I am a desperate man who demands to connect...
who denounces the dullness of money and status...
who will not bow down to acolayed or success -
'i am the strange hero of hunger'
Billy Childish
Billy
Childish (Stephen
John Hamper) has a large collection of hats which is very befitting
for this man who wears so many, although one suspects you would be hard pressed
to find a silk top hat in his collection; it’s just not his thing.

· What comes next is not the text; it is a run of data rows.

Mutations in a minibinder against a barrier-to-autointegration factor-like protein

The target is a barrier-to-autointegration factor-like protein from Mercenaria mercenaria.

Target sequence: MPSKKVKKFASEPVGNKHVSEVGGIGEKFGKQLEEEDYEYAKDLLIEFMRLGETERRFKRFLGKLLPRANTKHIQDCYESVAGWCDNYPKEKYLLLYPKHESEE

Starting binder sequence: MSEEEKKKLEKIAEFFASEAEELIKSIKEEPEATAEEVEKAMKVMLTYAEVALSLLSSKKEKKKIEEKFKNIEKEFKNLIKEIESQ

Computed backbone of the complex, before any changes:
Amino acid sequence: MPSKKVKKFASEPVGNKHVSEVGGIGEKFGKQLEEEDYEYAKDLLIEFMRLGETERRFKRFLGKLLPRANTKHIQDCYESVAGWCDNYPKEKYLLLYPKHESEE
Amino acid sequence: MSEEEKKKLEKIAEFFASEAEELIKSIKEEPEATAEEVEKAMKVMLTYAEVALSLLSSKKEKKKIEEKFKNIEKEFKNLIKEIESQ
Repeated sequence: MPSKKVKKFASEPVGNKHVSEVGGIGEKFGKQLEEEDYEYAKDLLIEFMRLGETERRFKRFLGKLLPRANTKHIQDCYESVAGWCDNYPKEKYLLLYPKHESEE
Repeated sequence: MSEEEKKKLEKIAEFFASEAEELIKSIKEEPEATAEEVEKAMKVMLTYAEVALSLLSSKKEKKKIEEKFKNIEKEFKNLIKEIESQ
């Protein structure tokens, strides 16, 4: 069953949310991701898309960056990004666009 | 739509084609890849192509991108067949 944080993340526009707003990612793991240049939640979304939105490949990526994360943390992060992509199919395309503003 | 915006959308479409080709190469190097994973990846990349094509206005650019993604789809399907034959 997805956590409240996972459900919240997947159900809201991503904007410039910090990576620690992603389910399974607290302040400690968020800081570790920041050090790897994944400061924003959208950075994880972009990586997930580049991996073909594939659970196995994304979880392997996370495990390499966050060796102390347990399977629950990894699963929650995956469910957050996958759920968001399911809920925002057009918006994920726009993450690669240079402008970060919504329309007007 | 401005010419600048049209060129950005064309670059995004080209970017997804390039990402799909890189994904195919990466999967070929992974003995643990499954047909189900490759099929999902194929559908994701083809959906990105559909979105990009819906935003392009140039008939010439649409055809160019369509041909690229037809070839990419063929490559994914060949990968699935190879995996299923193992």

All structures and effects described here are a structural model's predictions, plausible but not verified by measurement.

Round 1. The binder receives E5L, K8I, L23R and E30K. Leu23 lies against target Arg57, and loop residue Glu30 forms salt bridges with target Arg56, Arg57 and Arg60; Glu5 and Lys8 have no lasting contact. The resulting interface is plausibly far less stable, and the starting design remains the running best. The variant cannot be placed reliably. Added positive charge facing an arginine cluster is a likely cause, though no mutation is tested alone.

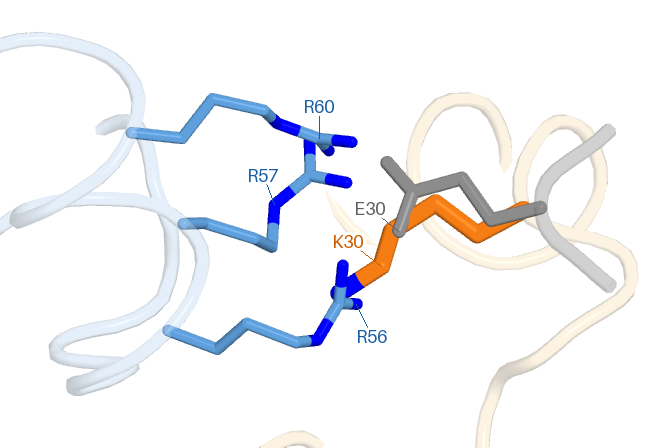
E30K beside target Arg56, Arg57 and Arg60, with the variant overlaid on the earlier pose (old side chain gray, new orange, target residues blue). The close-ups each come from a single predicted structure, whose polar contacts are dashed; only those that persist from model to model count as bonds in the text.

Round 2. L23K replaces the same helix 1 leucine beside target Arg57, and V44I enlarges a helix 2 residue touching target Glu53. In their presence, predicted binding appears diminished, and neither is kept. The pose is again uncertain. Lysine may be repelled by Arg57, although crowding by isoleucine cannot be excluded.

An Enfant terrible who has never grown up, Childish
revels in the contradictions life has to offer making a career of not having a
career. He has a laundry list of activities to his credit that includes but is
not limited to; poet, novelist, publisher, musician, producer, painter,
photographer, film maker and activist. And he is as prolific as he is varied; to
which 127 music albums, over 40 publications of collected poetry and the 600
drawings he produced in six months whilst working as an apprentice stone mason
all attest.
An individualist with an anti-establishment streak, Childish
has lived and worked all his life in the South East English town of Chatham which has seen him labeled as a provincial outsider,
a categorization he rejects. As he told the Guardian
newspaper "I never needed to
validate myself by moving to London. In my mind, it's actually a very
provincial place because it's full of people from the provinces trying not to
seem provincial. I always found it very limiting."
Whilst his
paintings are often shown in museums, Childish doesn’t have a very high opinion
of them. As he told The White
Review “A
library or a gallery should be empty to a degree. It should have elbow room. It
should have calmness. It should be a statement about who we are, not a
statement about populist culture. Real culture isn’t very popular. Real art
isn’t that popular. These would be my arguments with places like the Tate when
they say they are bringing challenging work to ordinary people. If it was
challenging the place would be empty. If you challenge people they get the hump
and clear off. The Tate is populist: it’s a day out. That’s not necessarily bad,
but we’ve already got places for a day out. You don’t have to make everything
into a fucking knees-up.”
From his expulsion from the Saint
Martin's School of Art in 1982 for obscenity and other assorted crimes to his
being awarded an honorary Doctor of Arts Degree
from the University of Kent in 2014, Childish just goes about his
business. As he says “I've got things to be
getting on with."
A selection of
his work can be seen in the exhibition The Islanders which he shares with Tom Anholt,
Ryan Mosley and Rose Wylie at Copenhagen’s Galerie
Mikael Andersen until the 21st of February.